**EXERCISE DESCRIPTION:** Hunt through the lines below for the string "earlier" and copy each one that has it.

**MATERIAL FOR THIS TASK:**
====

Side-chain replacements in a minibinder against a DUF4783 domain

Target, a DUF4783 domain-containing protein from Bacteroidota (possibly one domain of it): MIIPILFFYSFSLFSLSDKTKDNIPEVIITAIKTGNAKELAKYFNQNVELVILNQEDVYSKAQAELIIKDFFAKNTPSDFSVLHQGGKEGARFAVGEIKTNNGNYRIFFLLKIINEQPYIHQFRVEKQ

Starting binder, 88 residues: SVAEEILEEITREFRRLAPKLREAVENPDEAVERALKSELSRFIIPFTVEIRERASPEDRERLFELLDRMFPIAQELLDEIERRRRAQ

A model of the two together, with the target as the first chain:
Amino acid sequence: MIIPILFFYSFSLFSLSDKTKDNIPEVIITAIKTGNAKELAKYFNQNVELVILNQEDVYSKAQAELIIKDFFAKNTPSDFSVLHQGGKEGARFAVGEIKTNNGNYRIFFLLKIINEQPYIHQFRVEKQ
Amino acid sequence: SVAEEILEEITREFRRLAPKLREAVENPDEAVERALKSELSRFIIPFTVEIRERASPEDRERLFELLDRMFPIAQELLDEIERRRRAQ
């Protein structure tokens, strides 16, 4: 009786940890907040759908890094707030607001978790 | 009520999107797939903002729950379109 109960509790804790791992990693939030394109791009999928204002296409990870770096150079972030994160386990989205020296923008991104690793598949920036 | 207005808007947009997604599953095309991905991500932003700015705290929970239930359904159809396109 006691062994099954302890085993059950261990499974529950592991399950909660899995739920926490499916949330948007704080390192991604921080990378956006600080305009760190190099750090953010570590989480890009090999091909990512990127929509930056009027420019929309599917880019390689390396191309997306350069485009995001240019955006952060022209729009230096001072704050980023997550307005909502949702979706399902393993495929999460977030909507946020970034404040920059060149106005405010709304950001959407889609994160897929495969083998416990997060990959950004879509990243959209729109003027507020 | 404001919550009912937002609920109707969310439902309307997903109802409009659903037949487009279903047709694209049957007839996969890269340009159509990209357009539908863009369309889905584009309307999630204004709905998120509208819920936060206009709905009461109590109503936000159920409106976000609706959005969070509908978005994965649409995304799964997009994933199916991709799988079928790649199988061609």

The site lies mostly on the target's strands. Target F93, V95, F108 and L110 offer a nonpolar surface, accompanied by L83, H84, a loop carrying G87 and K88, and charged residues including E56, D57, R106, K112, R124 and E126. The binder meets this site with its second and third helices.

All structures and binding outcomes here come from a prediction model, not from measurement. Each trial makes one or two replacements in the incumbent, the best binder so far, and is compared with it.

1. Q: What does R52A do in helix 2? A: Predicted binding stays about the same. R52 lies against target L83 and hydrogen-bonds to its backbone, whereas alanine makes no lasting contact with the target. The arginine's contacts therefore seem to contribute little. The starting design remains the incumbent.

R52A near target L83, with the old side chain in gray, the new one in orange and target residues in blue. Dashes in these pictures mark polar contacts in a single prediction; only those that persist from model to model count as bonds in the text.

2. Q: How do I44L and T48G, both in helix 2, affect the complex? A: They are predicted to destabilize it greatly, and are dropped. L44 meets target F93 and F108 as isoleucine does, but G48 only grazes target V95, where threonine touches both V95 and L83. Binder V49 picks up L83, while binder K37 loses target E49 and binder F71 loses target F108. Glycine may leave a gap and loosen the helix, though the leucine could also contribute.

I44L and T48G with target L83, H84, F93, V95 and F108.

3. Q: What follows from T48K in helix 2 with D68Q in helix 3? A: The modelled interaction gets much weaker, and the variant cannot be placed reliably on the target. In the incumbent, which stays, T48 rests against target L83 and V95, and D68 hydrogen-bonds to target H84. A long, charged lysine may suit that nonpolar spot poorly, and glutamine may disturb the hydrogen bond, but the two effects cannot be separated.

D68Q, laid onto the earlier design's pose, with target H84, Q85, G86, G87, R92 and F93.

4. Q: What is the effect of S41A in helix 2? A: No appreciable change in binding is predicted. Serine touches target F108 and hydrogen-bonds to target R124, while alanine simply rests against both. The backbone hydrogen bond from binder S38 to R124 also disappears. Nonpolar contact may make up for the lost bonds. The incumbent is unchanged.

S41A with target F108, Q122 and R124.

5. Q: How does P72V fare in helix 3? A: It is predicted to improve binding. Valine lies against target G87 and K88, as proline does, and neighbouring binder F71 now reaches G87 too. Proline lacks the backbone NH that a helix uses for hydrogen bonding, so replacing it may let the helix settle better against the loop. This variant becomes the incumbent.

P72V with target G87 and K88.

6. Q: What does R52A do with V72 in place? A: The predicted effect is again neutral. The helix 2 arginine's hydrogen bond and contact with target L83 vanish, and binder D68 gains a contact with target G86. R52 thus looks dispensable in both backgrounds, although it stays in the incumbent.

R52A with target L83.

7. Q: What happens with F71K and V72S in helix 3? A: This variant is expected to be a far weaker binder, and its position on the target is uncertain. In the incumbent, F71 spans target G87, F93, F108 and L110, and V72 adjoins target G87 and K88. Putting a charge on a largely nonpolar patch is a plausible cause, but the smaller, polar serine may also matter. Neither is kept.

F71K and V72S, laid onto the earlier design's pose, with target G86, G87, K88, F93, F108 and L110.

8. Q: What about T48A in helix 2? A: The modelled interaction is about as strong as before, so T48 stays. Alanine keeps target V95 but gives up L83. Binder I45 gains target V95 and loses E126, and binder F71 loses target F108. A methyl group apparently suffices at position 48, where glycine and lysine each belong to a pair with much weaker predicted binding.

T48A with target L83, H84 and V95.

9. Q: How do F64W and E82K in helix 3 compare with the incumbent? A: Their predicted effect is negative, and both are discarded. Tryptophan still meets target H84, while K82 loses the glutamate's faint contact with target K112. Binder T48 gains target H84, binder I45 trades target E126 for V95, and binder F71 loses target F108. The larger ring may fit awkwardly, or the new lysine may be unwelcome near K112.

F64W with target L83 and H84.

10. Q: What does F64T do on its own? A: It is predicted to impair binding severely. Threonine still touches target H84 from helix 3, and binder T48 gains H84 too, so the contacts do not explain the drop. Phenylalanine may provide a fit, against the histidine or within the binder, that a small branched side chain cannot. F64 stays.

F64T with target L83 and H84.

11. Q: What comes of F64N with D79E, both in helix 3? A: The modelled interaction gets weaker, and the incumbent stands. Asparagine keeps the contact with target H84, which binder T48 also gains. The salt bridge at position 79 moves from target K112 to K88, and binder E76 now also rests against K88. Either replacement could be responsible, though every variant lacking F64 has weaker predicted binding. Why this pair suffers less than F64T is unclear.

====

**WRITTEN SOLUTION:**
D68Q, laid onto the earlier design's pose, with target H84, Q85, G86, G87, R92 and F93.
F71K and V72S, laid onto the earlier design's pose, with target G86, G87, K88, F93, F108 and L110.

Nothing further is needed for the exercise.